Ο θρίαμβος της Ταϊβάν επί του κορονοϊού

How Taiwan triumphed over Covid as the UK faltered

Taipei’s success shows lives might have been saved had the UK government acted differently

by Emma Graham-Harrison and Helen Davidson
Mar
. 24, 2021

Along central Taipei’s busy Yongkang Street crowds spill out of restaurants and bars every evening, mingling with people queueing outside popular eateries for a tiny table to cram around with groups of friends. Children out way past their bedtime run amok over the play equipment in a nearby park, shrieking and laughing as their parents chat nearby.

In London, it would be unthinkable.
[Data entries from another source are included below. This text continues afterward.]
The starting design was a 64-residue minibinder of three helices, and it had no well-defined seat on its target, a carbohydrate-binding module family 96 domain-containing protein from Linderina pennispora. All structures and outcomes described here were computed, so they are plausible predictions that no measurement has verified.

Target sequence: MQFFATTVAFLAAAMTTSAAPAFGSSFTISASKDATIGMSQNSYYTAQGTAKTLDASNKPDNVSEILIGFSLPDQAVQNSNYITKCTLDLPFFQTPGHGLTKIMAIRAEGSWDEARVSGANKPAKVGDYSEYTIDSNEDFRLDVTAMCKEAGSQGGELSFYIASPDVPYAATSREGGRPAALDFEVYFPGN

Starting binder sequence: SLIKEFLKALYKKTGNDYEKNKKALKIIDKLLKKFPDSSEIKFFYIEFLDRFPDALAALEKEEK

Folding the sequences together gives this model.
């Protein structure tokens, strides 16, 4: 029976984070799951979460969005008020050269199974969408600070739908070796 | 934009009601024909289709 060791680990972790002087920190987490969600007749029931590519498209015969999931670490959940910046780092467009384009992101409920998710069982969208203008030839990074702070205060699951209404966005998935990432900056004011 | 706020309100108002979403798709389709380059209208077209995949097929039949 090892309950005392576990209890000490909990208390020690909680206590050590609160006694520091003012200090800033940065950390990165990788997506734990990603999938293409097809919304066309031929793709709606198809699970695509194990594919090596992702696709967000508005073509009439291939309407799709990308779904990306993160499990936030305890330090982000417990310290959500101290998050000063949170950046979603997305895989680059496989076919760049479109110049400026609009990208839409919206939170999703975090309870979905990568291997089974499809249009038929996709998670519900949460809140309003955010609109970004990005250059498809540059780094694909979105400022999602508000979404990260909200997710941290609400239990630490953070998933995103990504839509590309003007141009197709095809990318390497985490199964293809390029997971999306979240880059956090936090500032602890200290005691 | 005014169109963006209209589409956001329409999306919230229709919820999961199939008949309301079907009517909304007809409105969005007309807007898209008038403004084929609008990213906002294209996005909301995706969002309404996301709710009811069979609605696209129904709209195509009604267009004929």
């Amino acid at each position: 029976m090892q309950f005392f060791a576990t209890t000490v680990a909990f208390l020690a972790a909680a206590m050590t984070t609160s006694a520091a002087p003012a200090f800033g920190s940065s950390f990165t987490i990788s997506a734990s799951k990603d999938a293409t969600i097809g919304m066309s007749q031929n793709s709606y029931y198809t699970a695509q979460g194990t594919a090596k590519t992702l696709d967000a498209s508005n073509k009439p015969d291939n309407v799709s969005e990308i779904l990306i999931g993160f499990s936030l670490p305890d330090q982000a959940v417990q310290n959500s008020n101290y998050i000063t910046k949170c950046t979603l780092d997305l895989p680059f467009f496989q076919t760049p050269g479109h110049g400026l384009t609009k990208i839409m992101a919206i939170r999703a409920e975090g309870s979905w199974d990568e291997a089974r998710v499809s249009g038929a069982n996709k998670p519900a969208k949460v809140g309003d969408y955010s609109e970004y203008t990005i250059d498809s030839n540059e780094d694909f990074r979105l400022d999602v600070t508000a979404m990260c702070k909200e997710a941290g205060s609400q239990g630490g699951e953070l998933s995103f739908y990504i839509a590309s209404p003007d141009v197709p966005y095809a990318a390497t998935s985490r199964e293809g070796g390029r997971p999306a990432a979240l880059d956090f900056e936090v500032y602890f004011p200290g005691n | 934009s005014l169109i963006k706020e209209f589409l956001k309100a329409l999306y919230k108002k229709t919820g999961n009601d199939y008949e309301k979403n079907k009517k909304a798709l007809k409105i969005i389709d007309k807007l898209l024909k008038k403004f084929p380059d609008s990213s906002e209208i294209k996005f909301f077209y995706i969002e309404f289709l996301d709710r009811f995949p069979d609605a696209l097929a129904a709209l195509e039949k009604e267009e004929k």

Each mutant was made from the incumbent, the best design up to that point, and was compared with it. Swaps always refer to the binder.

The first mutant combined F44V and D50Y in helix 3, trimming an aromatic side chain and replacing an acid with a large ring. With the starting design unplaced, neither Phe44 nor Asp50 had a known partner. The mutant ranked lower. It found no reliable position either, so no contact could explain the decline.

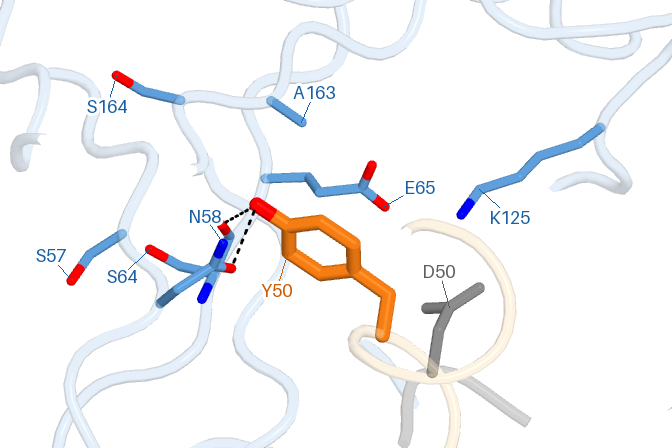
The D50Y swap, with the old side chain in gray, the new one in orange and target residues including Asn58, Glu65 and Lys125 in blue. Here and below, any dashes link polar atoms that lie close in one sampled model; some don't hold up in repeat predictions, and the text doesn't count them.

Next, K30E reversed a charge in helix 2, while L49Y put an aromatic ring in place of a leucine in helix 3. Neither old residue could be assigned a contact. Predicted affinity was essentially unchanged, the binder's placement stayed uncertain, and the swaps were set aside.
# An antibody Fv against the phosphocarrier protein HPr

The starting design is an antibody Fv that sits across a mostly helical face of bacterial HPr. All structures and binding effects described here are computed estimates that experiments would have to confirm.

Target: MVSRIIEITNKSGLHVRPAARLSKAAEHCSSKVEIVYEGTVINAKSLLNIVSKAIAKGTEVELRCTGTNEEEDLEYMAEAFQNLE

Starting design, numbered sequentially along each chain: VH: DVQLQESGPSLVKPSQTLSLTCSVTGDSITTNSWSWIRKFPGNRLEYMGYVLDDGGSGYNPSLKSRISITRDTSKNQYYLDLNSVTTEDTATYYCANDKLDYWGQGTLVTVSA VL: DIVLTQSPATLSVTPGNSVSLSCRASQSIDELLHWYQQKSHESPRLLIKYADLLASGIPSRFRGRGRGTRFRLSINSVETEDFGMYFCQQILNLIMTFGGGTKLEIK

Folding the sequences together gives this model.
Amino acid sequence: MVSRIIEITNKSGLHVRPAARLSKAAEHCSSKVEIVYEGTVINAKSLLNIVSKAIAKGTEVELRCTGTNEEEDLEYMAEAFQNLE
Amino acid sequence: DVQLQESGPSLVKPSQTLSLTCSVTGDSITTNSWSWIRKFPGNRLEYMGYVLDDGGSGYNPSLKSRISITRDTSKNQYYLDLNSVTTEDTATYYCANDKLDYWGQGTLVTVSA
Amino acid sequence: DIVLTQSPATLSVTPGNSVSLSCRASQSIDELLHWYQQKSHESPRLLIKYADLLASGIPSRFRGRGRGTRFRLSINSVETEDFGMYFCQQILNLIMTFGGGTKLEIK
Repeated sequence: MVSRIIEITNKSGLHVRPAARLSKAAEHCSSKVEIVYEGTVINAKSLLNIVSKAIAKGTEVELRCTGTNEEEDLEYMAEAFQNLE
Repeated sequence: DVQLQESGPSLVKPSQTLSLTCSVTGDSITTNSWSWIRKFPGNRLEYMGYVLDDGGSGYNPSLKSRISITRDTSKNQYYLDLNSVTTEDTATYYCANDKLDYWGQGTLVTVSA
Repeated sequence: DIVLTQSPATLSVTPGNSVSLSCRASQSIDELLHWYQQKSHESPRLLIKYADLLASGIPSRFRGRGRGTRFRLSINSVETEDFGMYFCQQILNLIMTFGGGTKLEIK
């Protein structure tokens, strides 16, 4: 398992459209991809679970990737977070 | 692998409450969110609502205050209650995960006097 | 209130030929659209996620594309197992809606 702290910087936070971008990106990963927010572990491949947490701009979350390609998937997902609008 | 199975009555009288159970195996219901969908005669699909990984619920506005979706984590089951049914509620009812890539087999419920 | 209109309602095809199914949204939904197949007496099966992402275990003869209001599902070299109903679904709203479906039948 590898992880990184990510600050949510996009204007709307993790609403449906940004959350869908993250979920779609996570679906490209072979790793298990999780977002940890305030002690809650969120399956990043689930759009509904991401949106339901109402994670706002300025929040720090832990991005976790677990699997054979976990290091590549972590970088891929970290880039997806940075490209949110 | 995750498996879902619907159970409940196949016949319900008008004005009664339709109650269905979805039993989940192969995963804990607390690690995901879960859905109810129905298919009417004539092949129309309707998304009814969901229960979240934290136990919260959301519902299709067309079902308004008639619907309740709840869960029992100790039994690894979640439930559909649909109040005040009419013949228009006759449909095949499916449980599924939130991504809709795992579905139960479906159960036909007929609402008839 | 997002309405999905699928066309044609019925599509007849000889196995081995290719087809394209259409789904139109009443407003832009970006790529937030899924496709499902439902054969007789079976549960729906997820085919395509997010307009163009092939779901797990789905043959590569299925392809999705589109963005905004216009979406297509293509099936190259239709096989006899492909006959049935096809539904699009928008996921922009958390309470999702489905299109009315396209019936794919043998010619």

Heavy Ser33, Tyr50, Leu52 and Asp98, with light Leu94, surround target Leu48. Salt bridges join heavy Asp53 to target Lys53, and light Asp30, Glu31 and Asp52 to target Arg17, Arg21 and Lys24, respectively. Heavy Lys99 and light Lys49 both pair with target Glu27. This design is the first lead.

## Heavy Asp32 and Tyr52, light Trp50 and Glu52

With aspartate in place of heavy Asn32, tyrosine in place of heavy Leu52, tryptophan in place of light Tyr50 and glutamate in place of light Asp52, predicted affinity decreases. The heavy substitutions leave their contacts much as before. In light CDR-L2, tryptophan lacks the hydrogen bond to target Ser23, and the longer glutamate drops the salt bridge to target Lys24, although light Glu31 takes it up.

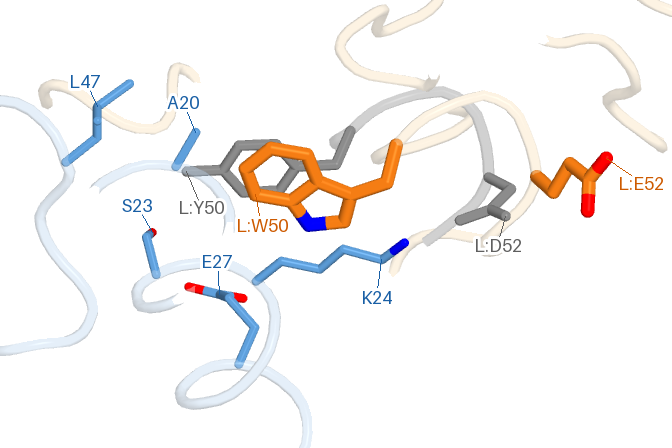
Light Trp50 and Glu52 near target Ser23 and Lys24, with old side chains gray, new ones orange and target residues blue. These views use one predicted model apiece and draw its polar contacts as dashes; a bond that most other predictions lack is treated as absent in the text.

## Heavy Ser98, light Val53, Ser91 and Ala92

In the Taiwanese capital, it is just another spring evening.

Taiwan has ridden out the coronavirus pandemic mostly unscathed, while Britain has been crippled economically and in human terms. The death, disease and mental health crises sparked by lockdown have all exacted a heavy toll.

Both are islands ruled by democratic government, their large populations – more than 22 million people live in Taiwan – mostly crowded into cities, with public health systems that mean medical care is widely accessible.

At the end of 2019, both were heavily exposed to travellers carrying coronavirus: Britain because of its status as an international travel hub; Taiwan because closely woven cultural and economic ties meant hundreds of planes crossed the narrow strait to mainland China – where the virus was first detected – weekly.

A little over a year later, Britain has one of the world’s worst death rates, with more than 130,000 people lost to the virus and more than 4 million people infected. Taiwan has lost 10 people, and had just 1,000 documented cases, the vast majority of them among quarantined travellers.

The root of the difference lies in the approach their governments took.